Karsu, kapı kapı dolaşıp topladığı enstrümanların hikâyesini, “Herhangi bir müzik evinden gidip bu müzik aletlerini satın alabilirdik. Ama ben biliyorum ki, dünyada birçok insanın müzik aleti var ve bunları artık kullanmıyor. Dedim ki, ‘Biz bu enstrümanları toplasak mı?’ Bunun üzerine sosyal medyada bir duyuru yaptık ve bu duyuru üzerine onlarca dönüş aldık. Gitar, piyano, saz, kemençe, klarnet gibi onlarca enstrüman topladık. Şu an 123 enstrüman var ve enstrümanların büyük bir çoğunluğu daha önce kullanılmış enstrümanlar. Her enstrümanın ayrı bir hikâyesi var. Bağışlanan darbukalardan biri Türkiye’den gelen biri tarafından bağışlandı. Darbukanın sahibi Orhan Gencebay, Zeki Müren, Sibel Can gibi isimlerle çalmış. Şimdi hayatta değil. Kızı bize ulaştı ve bağışlamak istediğini söyledi. Bağışlanan udlardan birinin sahibi de yine bir Türk. Kendisi bize ulaştı ve şu an da kanser tedavisi görüyor. Sağlık problemleri nedeniyle artık çalamadığını söyledi. ‘Ben artık bunu size teslim etmek istiyorum’ dedi. Sonra bir keman var. O kemanla da Hollandalı bir adam yıllar önce eşine evlilik teklifi etmiş. Yıllardır saklanmış ve bugün o keman müzik evimizde” sözleriyle anlatıyor.

Haberin Devamı

“Asıl dayanışma şimdi lazım bu insanlara”

Kısa bir süre önce bölgeyi yeniden gezdiğini ve bölgeye daha fazla yardım yapılması gerektiğini söyleyen Karsu, “Gezdiğim her yerde gördüğüm şey, insanların travmaları hâlâ taze duruyor.
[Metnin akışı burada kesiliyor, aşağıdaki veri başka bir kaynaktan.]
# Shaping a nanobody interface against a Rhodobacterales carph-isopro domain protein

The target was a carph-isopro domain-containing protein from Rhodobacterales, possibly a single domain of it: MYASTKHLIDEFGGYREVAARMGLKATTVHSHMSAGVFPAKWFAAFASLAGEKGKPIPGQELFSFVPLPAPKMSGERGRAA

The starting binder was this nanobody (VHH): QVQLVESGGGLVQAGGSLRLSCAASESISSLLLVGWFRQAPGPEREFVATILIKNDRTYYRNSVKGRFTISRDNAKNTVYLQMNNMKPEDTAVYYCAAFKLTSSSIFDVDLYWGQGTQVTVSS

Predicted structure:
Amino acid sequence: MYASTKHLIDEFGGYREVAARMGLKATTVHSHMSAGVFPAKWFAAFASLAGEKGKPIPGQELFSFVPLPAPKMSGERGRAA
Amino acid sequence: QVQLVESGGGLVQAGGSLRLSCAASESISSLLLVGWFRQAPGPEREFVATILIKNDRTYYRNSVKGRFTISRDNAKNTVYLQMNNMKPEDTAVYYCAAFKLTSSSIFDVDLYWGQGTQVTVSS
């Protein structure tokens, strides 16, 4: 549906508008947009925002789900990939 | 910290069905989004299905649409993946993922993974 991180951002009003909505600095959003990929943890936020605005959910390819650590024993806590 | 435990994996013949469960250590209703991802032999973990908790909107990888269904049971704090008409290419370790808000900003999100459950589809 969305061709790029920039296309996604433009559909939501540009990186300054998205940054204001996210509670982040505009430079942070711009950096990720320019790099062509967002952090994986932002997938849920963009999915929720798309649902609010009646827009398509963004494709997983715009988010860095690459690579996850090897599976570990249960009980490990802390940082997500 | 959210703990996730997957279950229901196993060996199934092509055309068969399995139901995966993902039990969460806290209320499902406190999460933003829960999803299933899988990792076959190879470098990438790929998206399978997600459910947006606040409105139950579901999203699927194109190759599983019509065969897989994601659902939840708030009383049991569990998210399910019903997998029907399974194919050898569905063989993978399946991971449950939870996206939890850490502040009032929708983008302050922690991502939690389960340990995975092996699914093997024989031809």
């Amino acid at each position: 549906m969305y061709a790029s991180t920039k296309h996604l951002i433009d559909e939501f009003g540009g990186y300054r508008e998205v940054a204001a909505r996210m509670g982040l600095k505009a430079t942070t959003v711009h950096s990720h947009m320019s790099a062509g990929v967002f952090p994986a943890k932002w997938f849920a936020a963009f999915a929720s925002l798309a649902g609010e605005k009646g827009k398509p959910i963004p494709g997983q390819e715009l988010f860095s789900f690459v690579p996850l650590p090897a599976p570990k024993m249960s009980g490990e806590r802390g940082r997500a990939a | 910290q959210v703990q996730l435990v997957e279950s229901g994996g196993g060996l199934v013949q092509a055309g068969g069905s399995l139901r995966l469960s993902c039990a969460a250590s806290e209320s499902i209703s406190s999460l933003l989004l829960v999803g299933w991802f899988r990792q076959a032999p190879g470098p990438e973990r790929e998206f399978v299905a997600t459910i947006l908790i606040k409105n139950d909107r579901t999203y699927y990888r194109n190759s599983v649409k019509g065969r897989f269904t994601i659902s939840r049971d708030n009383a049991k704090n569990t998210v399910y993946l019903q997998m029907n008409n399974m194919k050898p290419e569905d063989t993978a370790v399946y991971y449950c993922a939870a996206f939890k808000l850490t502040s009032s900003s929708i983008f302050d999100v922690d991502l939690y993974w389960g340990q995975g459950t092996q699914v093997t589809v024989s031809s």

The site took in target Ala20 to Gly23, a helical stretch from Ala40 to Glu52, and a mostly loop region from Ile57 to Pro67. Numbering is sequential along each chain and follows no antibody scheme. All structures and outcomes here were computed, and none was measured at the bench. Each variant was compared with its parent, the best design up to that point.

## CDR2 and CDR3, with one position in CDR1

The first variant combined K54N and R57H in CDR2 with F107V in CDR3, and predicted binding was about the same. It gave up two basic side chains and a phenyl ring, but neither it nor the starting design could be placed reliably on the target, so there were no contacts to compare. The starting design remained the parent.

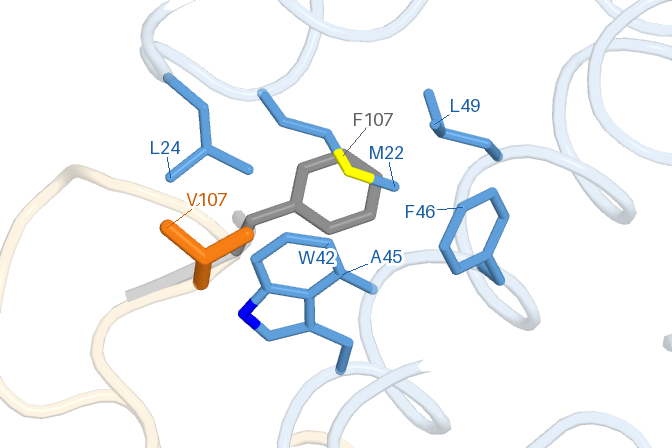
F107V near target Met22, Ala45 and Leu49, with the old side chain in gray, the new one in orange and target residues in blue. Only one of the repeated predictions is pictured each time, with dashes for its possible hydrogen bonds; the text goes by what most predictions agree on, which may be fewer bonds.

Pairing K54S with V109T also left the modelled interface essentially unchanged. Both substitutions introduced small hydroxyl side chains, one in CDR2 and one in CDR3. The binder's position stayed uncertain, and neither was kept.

Öyle hikâyeler var ki, dinlediğimde yüreğime kocaman bir ağırlık çöküyor. Tüm bunları görüp dinlediğimde, ‘Keşke daha fazla imkânım olsa ve daha fazla insanın elinden tutsam’ diyorum. Ben buradan, iş insanlarına CEO’lara şirketlere sesleniyorum, ‘Lütfen deprem bölgelerine gelin ve bu deprem bölgelerini yerinde kendiniz görün.’ Gezdikçe, dinledikçe nerede, neye ihtiyaç olduğunu görecekler. Asıl dayanışma şimdi lazım bu insanlara. Çünkü bu insanların 5 yıl konteyner kentte kalacakları söyleniyor. Bu konteyner kentlerde özel alanları ve sosyal alanları yok. Bu insanların el birliği ve dayanışma ile en kısa sürede normal hayatlarına dönmelerini sağlamalıyız. Bunu da birlikte başarabiliriz. Lütfen gelin görün ve bu insanların yaralarını hep beraber saralım” diyor. 

Haberin Devamı

“Her enstrümanın ayrı bir hikâyesi var”

“Köprü olmak mutlu ediyor”

Yardım verenlerle yardım alanlar arasında köprü olduğunu söyleyen Karsu, “Birilerinden alıp, birilerine veriyorum. Bu da beni inanılmaz mutlu ediyor. Burada bize en büyük desteği verenler arasında Hollandalılar var. Buradaki insanlara inanılmaz sevgi yolluyorlar, her defasında buradaki insanları unutmadıklarını söylüyorlar. Ve şunu söylüyor, ‘Unutmuyoruz, seviyoruz, sevgi yolluyoruz...” diyor. Karsu Vakfı’nın depremle ilgili farklı projelerinin de olduğunu anlatan Karsu, “Kuzenlerimle birlikte yürüttüğümüz bir projemiz var ve o proje devam ediyor. Kuzenlerim bölge için şu an depreme dayanıklı ekolojik evler dizayn ediyor. Bu da bizim için önemli bir proje. Elimizden geldiğinde bölgedeki faaliyetlerimizi sürdürmeye devam edeceğiz” diyor.